From food trucks to flower marts, how Prince George’s will kick-start New Carrollton

New Carrollton is Prince George’s busiest Metro station, among its most active development areas, and a source of wealth — 71 percent of commuters there earn more than $50,000 a year.

Yet, it is largely a dead zone.

On Friday, Victor Hoskins, the county’s deputy chief administrative officer for economic development, led the third and final brainstorming session for activating New Carrollton, to get the area within one mile of Metro “off the ground.” Flower markets? Food trucks? Concerts? All on the table.

“New Carrollton has been around for 30-plus years, but it really has not met the promise anyone hoped,” Hoskins told an audience of roughly 50 county, Metro and private sector leaders. “What we’re really trying to do is create a sense of place and draw a market to New Carrollton.”

Already home to the Internal Revenue Service, New Carrollton will soon welcome the Maryland Department of Housing and Community Development to a new, 97,000-square-foot headquarters. Berman Enterprises LP, which is developing the DHCD building, also will construct 750 residential units there and 120,000 square feet of retail. Forest City and Urban Atlantic, meanwhile, have a deal with Metro to develop a mixed-use, transit-oriented project on 39 acres at New Carrollton.

The Metro station sees roughly 9,000 weekday passenger boardings, including nearly 5,000 park-and-riders. Another 300,000 vehicles pass through the area daily, many on the Beltway.

Despite the growth, New Carrollton is largely utilitarian, a place that commuters quickly walk or drive through to get to their destination. The goal, Hoskins said, is to lure them in, to “capture them” like a bear captures salmon from the side of a river.

“It feels unsafe to me,” Hoskins said. “I’d like it to be a safe place, bright. It’s necessary. I’d like it to be fun. It’s worn out. I’d like it to be new.”

The ideas from the audience ranged from a tech center, pop-up pet adoption fairs and a monthlong winter wonderland (“with alcohol”), to Internet cafes, summer camps, food trucks, concerts and even Artomatic. Prince George’s is in talks with Artomatic, officials said Friday, and county leaders recently toured the vacated 12-story CSC building in New Carrollton as a possible venue.

Hoskins and his team will build the ideas into a matrix, to determine what is most “implementable,” that is, what can be done the fastest and for the least amount of money. A 1-acre park, said Victoria Davis, Urban Atlantic president, would could $5 million to $7 million to plan and build, plus $400,000 a year to operate. Bringing in a busker? That’s free.

“Where low cost and ease of implementation meet,” Hoskins said, “these will probably be our first activities.”

The situation in New Carrollton bears some similarities (and many differences) to the District’s trial-and-error activation of St. Elizabeths east, which is still a work in progress. Hoskins invited Catherine Buell, executive director of the St. Elizabeths east project in D.C., to speak on the initiatives underway on the 183-acre Congress Heights campus.

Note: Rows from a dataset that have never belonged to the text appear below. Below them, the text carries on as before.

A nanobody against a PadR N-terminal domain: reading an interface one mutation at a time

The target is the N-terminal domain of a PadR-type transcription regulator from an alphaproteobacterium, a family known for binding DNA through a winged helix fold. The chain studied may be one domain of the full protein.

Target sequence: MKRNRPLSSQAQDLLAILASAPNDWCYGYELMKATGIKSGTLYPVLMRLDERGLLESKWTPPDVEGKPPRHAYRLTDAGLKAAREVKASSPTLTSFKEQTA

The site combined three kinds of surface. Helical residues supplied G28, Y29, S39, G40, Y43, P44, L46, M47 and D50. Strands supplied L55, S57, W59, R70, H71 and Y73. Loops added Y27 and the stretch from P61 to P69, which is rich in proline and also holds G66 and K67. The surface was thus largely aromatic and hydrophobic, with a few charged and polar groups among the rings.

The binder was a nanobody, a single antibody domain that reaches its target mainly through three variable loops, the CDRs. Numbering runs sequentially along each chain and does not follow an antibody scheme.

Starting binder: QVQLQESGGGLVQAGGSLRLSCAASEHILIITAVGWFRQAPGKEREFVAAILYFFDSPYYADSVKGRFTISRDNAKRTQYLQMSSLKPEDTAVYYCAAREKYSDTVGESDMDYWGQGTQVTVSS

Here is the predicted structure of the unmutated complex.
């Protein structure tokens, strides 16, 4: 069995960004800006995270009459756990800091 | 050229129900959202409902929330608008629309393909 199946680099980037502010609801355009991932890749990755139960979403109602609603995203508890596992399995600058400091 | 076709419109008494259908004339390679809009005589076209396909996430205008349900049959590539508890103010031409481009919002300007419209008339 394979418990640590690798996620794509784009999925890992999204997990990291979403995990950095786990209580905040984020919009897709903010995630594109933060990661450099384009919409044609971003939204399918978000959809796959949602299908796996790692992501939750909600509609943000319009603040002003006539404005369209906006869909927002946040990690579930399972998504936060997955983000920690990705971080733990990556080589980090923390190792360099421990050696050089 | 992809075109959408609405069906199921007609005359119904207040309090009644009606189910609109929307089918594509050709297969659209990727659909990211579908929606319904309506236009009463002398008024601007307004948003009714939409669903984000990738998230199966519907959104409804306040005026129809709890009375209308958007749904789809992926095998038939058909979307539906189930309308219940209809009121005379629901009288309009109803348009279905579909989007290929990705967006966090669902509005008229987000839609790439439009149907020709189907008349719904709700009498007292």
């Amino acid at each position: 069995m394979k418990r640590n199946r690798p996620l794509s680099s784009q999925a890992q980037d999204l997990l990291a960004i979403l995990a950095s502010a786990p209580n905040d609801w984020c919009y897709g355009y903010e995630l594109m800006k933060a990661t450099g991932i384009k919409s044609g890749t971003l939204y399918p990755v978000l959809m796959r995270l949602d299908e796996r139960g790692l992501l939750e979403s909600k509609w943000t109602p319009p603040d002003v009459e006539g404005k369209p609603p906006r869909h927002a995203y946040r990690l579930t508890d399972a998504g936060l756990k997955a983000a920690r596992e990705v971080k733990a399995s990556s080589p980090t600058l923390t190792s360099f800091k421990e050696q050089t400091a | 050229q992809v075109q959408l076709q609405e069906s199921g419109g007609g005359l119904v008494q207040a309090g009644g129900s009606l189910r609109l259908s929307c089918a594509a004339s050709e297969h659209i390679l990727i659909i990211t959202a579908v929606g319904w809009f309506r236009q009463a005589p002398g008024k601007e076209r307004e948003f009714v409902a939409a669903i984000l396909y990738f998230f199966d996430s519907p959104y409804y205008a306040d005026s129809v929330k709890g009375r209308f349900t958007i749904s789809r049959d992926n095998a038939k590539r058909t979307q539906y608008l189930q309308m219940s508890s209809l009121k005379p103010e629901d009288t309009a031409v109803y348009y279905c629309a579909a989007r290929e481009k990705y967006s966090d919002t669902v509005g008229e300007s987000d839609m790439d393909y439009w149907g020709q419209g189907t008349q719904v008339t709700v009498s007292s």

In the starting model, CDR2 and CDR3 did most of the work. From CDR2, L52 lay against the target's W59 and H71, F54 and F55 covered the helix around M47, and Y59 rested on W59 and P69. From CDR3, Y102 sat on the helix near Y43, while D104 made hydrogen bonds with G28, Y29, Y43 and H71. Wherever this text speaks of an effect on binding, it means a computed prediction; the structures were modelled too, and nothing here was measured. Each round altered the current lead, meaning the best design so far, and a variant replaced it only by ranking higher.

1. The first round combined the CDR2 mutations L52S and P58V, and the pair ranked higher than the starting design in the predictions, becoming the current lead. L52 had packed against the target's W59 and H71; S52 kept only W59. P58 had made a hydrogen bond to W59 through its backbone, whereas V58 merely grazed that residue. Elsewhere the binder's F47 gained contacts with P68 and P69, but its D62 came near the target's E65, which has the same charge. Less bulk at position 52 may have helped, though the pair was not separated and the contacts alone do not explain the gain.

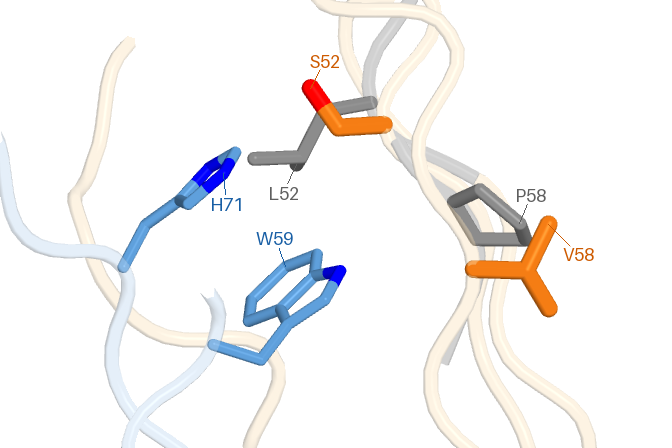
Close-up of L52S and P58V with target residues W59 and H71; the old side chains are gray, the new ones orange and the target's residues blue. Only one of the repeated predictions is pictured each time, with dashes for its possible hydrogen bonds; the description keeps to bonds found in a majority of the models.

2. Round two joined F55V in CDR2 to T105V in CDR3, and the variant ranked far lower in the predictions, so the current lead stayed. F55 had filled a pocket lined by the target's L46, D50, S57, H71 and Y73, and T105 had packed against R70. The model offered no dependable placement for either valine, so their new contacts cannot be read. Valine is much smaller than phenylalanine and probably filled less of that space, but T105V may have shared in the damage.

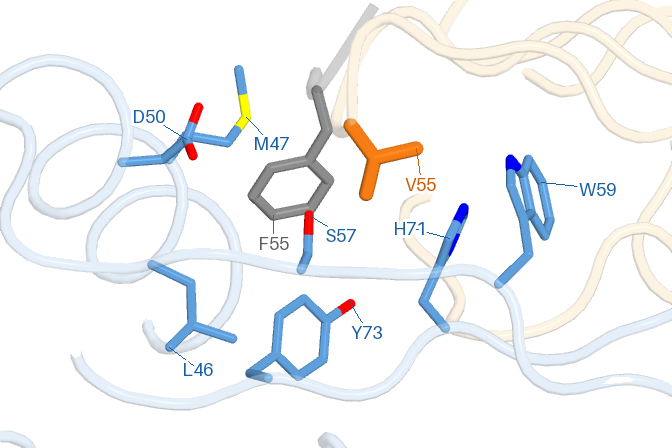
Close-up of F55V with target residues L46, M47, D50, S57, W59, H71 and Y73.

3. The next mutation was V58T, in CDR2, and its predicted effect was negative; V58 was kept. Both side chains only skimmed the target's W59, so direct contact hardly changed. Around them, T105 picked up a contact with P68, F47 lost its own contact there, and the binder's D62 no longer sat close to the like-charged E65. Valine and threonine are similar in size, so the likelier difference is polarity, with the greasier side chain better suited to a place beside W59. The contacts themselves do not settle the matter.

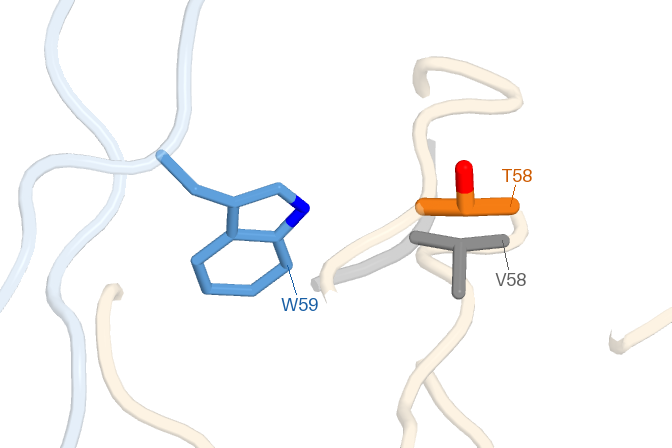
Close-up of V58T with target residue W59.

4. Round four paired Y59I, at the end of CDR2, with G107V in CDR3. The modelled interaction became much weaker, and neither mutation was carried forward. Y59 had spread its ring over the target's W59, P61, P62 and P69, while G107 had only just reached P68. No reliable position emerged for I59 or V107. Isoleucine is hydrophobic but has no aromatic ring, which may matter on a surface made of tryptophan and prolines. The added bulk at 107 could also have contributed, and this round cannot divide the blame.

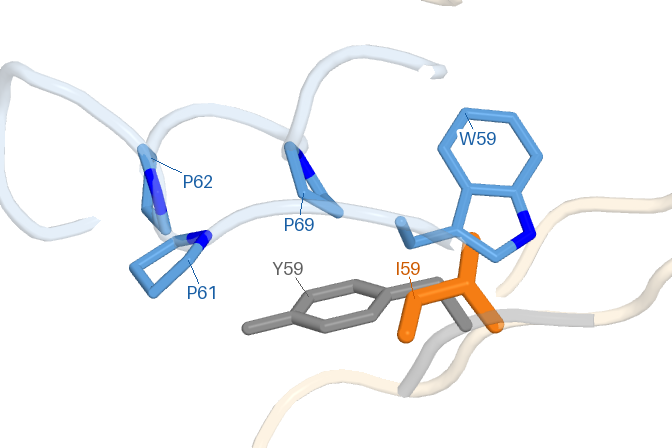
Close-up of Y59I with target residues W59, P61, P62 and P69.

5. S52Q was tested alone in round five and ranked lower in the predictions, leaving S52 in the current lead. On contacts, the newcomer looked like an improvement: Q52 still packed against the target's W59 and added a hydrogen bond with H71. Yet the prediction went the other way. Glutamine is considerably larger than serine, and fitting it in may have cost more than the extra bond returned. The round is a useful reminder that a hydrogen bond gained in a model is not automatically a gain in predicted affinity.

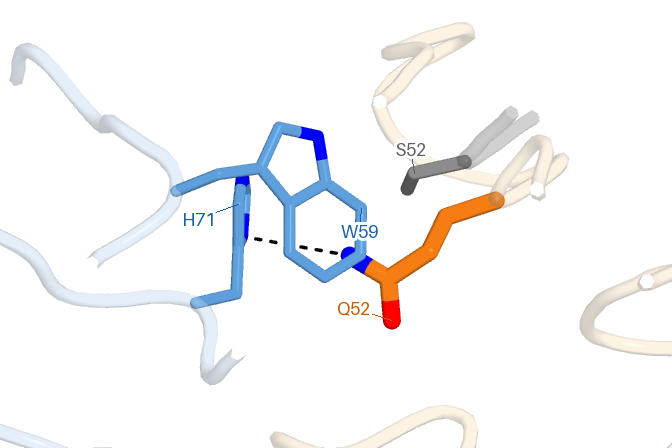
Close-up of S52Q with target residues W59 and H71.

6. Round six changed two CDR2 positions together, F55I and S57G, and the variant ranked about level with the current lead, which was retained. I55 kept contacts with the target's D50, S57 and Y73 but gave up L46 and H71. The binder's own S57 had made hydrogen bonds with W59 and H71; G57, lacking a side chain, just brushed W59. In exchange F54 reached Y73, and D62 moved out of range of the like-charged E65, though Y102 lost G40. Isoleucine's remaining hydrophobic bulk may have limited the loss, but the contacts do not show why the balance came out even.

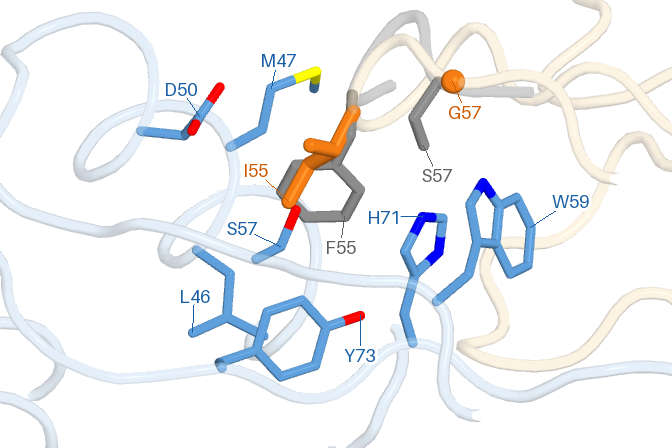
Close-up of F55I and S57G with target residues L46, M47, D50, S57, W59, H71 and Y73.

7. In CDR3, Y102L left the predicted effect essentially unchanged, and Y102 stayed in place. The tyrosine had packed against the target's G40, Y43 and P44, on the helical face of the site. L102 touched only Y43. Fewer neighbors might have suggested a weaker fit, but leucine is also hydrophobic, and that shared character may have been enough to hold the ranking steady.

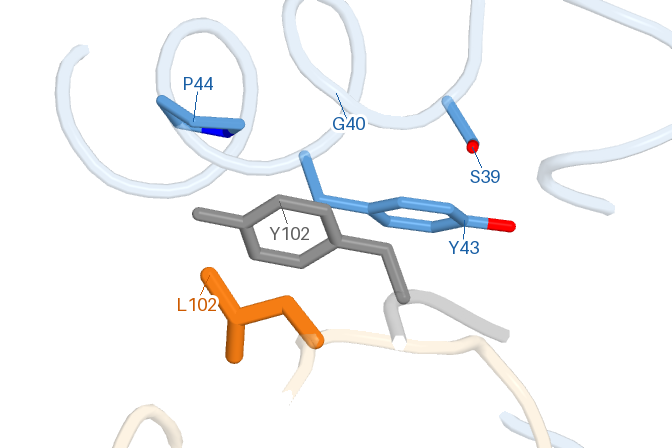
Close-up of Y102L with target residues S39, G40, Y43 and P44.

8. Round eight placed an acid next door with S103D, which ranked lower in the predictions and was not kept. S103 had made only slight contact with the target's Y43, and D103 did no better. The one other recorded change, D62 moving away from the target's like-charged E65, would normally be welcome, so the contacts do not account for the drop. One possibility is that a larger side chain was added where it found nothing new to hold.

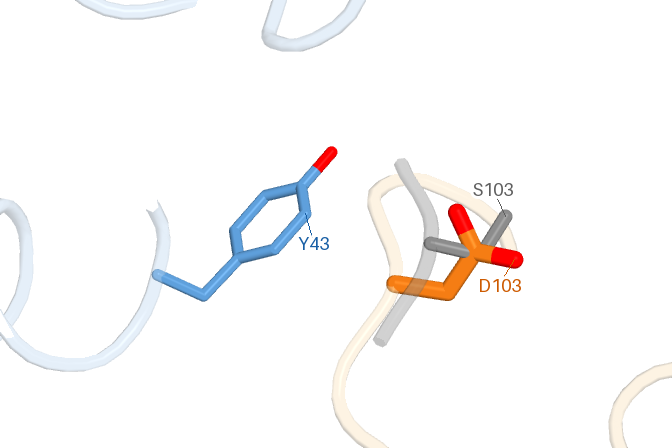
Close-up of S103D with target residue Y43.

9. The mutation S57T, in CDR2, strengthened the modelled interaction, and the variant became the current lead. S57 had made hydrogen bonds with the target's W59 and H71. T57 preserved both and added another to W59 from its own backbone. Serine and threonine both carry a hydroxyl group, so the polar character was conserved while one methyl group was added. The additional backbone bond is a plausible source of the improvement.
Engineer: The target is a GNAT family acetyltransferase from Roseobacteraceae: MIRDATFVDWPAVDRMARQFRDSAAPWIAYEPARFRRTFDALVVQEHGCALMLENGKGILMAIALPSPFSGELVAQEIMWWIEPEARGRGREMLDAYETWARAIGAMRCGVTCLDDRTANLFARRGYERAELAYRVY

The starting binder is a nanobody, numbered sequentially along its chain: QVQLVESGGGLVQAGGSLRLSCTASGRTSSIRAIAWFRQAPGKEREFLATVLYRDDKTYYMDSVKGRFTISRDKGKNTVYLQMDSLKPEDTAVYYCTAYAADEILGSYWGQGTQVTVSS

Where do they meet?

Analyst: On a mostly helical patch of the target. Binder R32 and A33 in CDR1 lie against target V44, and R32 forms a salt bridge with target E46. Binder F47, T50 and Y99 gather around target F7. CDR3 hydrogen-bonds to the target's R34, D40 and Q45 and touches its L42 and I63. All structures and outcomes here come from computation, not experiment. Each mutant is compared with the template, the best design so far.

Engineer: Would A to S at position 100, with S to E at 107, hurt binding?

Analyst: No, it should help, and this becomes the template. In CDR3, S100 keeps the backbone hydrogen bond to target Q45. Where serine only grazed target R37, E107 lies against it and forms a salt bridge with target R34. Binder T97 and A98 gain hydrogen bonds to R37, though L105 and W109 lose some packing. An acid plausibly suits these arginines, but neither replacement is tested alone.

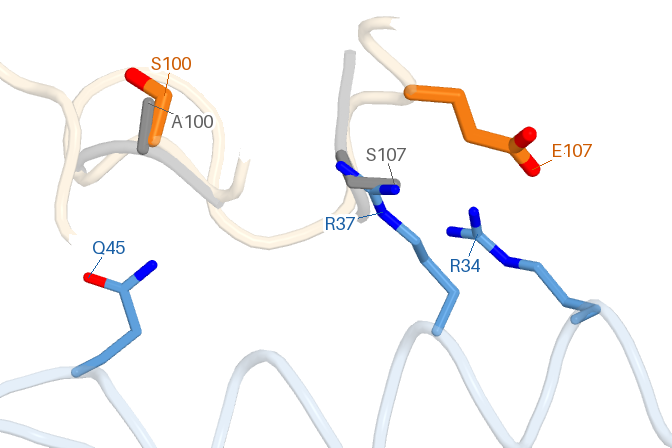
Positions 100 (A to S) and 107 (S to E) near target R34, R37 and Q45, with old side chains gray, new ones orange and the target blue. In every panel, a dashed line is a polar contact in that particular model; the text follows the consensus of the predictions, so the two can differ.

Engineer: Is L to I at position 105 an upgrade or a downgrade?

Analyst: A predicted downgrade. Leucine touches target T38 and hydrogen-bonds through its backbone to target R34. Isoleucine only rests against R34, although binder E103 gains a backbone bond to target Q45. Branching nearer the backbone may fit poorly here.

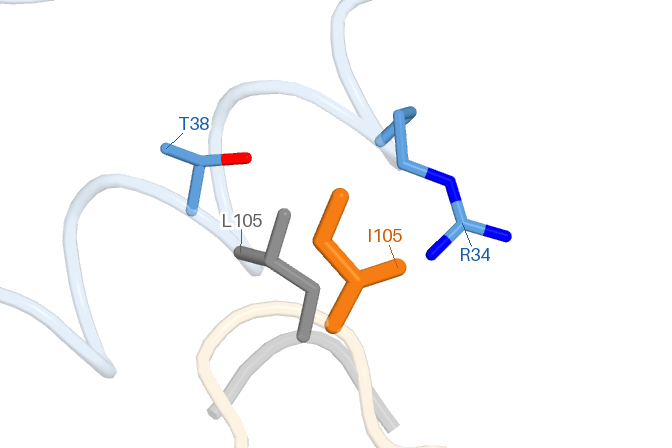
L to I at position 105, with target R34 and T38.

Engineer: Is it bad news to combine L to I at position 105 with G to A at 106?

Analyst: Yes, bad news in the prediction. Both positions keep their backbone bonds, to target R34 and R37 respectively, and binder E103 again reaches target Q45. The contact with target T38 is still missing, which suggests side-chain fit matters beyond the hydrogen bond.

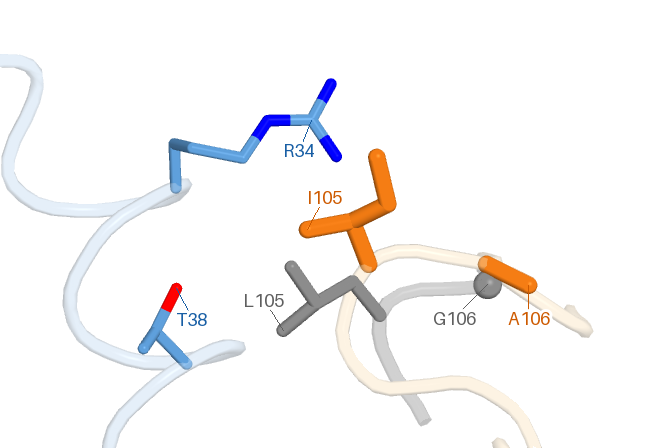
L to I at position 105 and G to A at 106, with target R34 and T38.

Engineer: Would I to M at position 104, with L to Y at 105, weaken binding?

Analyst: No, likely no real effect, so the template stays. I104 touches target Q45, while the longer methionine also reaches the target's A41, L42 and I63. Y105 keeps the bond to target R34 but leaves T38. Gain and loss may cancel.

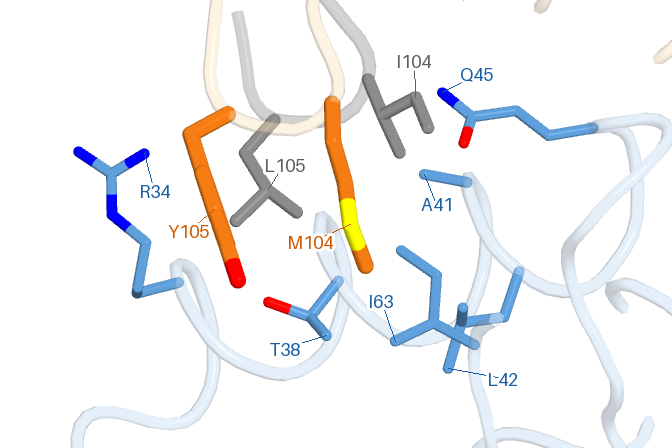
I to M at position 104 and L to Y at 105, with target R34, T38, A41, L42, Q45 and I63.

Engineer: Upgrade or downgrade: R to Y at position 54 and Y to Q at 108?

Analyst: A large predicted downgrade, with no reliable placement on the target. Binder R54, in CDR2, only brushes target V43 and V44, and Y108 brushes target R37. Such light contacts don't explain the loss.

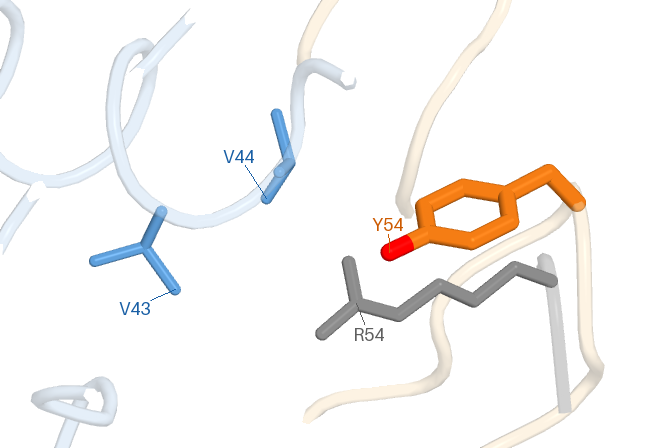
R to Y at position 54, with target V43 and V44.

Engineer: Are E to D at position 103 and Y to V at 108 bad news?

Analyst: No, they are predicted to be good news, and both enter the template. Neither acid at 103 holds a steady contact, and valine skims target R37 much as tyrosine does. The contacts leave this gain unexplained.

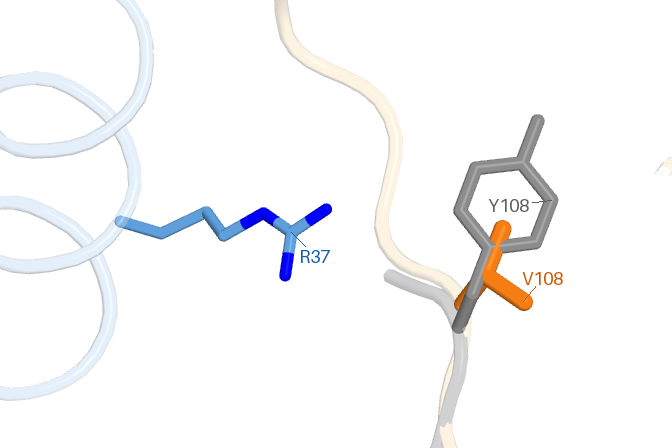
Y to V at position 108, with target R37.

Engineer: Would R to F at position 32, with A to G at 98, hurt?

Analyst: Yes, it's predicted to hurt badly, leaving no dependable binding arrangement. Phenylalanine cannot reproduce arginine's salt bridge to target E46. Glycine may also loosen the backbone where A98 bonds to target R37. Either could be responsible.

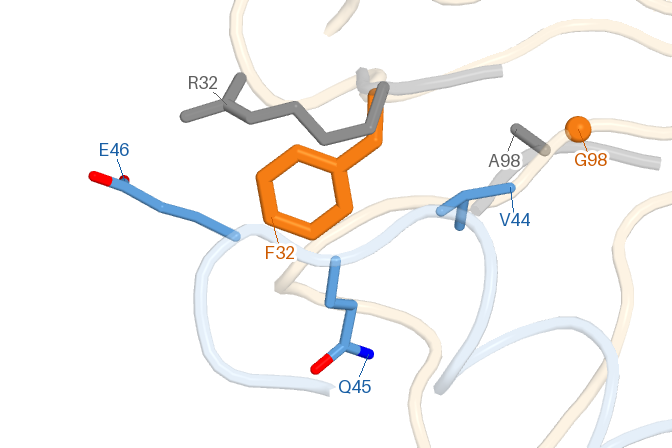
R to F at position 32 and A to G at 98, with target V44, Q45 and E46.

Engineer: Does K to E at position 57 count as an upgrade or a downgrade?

The District initially hired a private manager, Brown & Fried LLC, to manage the St. E’s Gateway Pavilion at a cost of $50,000 a month. After spending $288,316 getting very little in return, D.C. fired Brown & Fried and took on the initiative itself, hosting the occasional Whole Foods pop-up, concerts, workshops, and other activities meant to lure the community — including employees of the new U.S. Coast Guard headquarters across the street — to the campus. Today, D.C. is installing public art, building a temporary walkway, incorporating a permanent cafe into the pavilion and generally drawing attention to a site that was long cut off from the public, but is slated for massive future redevelopment.

Unlike St. E’s, New Carrollton is not fenced off from the surrounding community. It is a busy place, even if most people are just passing through. The largest issue to jump starting it may be jurisdictional, in that much of the area Prince George’s would like to see activated is controlled not by the county, but by Metro and other entities.

“First and foremost, we’re a transit agency,” said Stan Wall, Metro’s director of real estate and station planning and a participant in the brainstorming session. “It’s not impossible; we just have to make sure we work through the impacts.”

To which Hoskins responded, “Rules, regulations, that’s just something to overcome on the way to your opportunity.”